* **Task instructions**
Report only how many lines of the records contain the word "SSPESTEARRAAQRRLLNAIMDKMARQGVEITDEKREEILDYWIDKPMDKTAEEYTEAIERILAQ".

* **Material to process**
-- Opening Marker --

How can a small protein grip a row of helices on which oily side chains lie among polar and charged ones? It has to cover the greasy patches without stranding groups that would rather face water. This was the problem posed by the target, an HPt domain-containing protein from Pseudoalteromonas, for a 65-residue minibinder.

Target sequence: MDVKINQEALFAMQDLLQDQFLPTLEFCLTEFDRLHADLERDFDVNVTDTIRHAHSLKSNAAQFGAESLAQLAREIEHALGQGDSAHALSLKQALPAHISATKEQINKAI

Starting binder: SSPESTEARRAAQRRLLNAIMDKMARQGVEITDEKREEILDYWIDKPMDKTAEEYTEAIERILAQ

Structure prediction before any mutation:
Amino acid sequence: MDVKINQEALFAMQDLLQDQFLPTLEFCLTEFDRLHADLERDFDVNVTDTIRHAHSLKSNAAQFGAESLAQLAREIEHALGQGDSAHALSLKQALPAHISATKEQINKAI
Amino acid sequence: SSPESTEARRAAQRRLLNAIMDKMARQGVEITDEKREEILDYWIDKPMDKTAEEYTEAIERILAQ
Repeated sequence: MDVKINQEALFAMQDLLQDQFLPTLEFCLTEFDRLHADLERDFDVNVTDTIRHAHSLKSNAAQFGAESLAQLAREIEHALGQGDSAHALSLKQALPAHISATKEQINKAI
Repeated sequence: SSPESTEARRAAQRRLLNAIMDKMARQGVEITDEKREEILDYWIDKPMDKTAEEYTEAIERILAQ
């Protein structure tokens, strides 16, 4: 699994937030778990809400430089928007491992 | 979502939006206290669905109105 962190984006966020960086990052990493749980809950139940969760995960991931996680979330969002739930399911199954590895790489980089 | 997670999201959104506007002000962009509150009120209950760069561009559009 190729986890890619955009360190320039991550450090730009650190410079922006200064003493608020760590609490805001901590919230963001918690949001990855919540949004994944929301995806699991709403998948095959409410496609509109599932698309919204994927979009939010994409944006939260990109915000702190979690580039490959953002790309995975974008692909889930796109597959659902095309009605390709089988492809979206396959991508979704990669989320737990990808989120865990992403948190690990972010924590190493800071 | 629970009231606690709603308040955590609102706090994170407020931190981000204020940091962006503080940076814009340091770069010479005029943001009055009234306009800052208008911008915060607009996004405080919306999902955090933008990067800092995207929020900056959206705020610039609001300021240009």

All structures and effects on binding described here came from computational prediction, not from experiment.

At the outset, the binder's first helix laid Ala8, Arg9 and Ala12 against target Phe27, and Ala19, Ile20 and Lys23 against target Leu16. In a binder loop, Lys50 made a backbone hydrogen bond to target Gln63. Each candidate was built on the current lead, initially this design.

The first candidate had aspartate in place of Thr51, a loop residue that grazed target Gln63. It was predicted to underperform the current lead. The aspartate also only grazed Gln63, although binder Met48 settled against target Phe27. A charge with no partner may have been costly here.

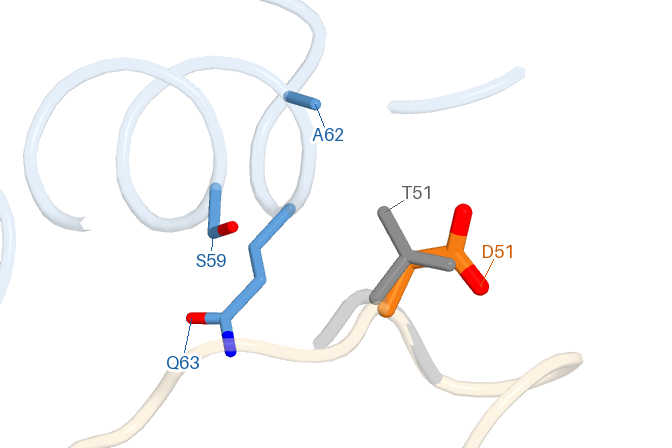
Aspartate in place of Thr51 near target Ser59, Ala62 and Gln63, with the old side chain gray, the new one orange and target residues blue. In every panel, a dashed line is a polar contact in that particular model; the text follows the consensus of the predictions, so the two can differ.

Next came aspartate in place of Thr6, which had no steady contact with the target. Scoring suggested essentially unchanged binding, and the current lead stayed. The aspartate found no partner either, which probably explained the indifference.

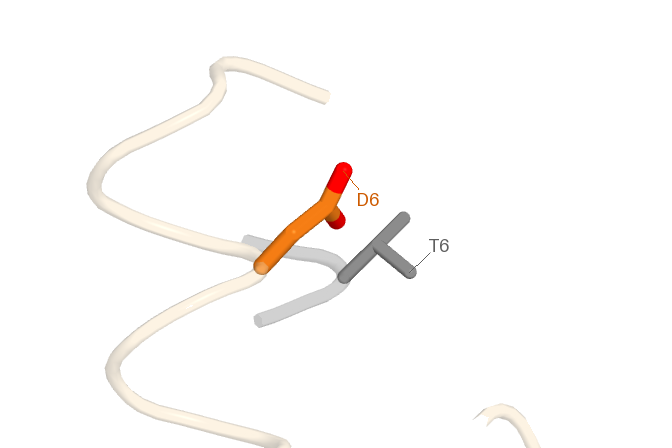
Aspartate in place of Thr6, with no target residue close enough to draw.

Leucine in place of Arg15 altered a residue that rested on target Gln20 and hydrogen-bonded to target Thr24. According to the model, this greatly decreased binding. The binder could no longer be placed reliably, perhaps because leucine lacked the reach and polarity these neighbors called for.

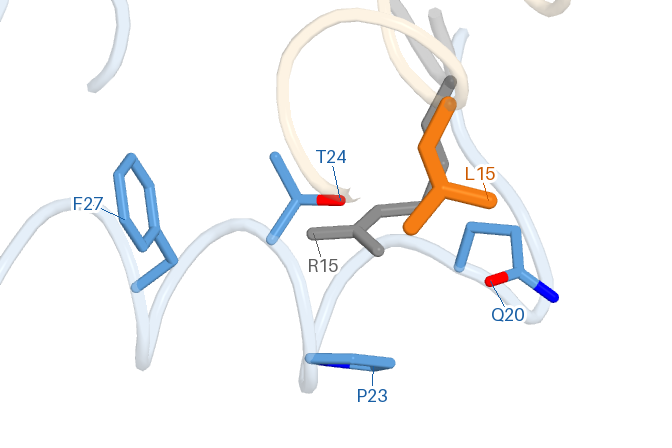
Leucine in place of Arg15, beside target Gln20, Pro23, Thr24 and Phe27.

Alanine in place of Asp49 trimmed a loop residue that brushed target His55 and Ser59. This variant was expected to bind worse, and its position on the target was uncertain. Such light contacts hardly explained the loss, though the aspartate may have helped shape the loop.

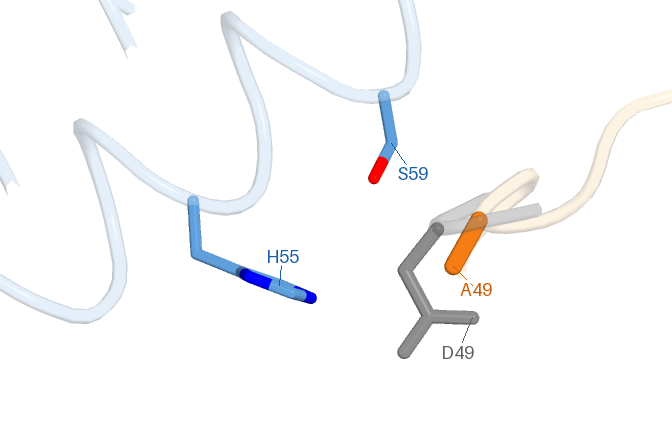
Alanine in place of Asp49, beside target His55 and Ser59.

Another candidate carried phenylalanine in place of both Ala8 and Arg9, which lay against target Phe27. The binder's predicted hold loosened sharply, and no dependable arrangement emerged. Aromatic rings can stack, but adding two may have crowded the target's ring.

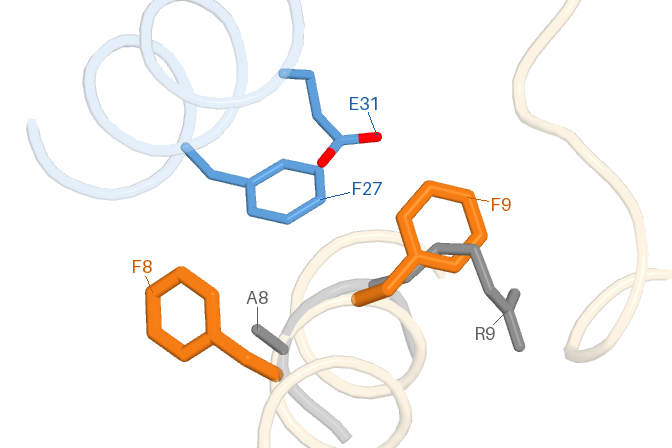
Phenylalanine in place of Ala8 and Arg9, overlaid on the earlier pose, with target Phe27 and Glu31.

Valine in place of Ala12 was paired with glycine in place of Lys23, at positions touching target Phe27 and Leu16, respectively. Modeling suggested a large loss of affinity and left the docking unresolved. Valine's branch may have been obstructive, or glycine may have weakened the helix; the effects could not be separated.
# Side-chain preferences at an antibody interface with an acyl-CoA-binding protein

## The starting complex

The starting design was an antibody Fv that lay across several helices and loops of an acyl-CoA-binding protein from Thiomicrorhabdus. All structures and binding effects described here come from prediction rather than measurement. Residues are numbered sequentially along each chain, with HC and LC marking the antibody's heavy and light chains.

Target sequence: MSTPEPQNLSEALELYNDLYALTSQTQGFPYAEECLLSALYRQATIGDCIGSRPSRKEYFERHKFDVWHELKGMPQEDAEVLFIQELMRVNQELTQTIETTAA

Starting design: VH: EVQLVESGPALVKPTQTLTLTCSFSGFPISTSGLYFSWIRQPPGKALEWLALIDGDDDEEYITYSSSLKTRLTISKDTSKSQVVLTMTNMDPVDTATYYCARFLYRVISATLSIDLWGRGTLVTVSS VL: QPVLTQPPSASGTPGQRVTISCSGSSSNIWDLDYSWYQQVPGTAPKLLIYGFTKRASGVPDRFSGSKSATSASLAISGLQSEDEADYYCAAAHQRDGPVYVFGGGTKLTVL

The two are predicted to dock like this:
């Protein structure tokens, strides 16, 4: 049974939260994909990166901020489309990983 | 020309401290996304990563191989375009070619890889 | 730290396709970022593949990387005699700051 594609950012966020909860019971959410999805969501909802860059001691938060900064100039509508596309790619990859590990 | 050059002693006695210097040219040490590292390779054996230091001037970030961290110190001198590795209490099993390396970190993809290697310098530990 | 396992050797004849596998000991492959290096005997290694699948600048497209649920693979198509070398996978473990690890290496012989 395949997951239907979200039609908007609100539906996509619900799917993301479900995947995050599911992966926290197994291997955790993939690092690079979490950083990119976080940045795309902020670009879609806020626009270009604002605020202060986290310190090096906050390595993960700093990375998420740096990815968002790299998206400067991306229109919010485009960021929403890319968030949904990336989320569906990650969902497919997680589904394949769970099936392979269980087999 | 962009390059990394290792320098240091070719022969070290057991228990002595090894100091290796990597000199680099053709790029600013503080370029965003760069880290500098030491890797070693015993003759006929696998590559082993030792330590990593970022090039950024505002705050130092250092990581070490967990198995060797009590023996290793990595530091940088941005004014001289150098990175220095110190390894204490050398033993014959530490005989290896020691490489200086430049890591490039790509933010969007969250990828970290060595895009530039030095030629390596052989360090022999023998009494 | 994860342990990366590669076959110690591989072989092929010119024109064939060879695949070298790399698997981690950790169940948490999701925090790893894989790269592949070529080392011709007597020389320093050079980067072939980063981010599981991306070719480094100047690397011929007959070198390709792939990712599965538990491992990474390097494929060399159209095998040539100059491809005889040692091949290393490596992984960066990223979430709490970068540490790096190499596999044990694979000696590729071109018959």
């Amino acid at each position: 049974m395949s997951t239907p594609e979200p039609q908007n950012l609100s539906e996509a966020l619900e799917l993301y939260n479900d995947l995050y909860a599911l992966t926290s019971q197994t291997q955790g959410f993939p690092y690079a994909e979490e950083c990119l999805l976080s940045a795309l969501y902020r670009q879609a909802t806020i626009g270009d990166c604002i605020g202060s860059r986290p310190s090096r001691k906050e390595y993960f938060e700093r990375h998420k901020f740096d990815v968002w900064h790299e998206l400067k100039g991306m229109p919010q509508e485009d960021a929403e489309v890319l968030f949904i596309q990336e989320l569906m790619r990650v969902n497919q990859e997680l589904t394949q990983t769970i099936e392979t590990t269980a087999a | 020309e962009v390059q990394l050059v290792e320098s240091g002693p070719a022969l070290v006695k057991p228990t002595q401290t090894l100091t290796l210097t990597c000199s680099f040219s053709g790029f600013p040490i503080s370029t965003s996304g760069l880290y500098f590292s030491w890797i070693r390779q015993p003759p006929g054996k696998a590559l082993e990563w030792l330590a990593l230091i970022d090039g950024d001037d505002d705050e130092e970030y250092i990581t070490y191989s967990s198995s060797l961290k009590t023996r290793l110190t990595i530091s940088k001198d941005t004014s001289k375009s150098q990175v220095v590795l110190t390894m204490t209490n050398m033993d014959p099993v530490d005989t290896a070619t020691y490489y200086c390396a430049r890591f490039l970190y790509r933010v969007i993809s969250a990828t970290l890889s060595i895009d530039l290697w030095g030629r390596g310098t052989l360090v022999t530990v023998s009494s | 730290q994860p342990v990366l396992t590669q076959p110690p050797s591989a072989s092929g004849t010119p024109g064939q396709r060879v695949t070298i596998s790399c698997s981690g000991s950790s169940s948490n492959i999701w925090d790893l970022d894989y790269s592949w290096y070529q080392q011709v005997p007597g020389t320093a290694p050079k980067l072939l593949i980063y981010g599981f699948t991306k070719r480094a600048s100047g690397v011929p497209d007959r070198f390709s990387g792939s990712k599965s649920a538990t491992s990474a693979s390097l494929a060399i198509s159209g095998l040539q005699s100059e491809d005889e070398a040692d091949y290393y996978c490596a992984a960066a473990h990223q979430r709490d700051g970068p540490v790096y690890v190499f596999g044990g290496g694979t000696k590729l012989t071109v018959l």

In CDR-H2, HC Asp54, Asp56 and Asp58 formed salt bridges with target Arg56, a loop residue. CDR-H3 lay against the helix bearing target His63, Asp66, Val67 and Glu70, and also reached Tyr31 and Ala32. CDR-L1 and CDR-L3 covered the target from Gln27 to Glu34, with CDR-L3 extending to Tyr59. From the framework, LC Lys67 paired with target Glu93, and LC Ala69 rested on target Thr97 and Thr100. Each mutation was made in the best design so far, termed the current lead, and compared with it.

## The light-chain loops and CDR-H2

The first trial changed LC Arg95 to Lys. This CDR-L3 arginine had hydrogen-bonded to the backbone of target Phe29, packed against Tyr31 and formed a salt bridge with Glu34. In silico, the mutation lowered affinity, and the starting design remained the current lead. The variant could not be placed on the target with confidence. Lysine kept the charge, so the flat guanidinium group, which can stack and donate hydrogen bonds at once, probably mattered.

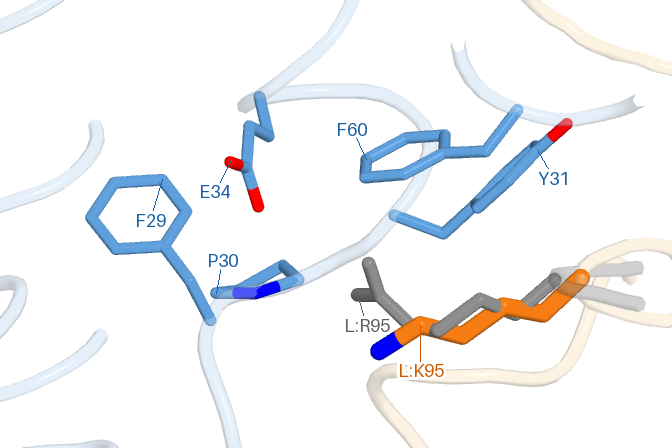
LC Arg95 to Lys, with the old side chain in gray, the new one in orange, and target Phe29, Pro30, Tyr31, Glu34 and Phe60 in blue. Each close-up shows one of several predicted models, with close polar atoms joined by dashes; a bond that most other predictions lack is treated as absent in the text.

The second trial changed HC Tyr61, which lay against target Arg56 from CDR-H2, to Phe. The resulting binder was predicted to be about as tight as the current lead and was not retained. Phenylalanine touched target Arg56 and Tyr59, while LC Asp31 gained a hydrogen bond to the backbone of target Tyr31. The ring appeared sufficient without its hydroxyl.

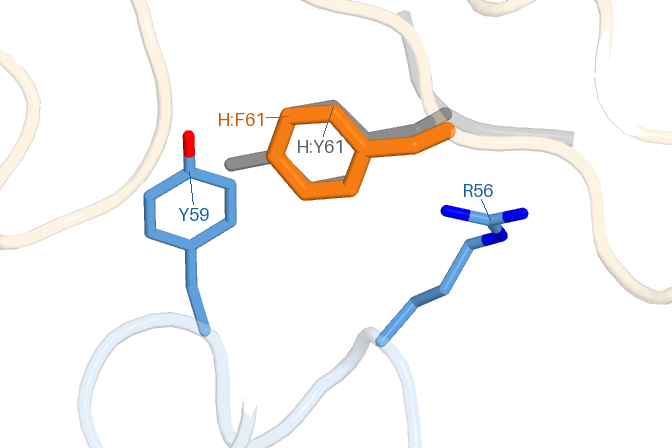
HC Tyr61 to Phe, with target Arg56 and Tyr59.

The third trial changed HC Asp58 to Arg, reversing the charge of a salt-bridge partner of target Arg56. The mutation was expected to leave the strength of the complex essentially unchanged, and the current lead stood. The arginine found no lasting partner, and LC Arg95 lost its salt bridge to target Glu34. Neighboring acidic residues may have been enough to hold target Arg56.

-- Closing Marker --

* **Exercise solution**
3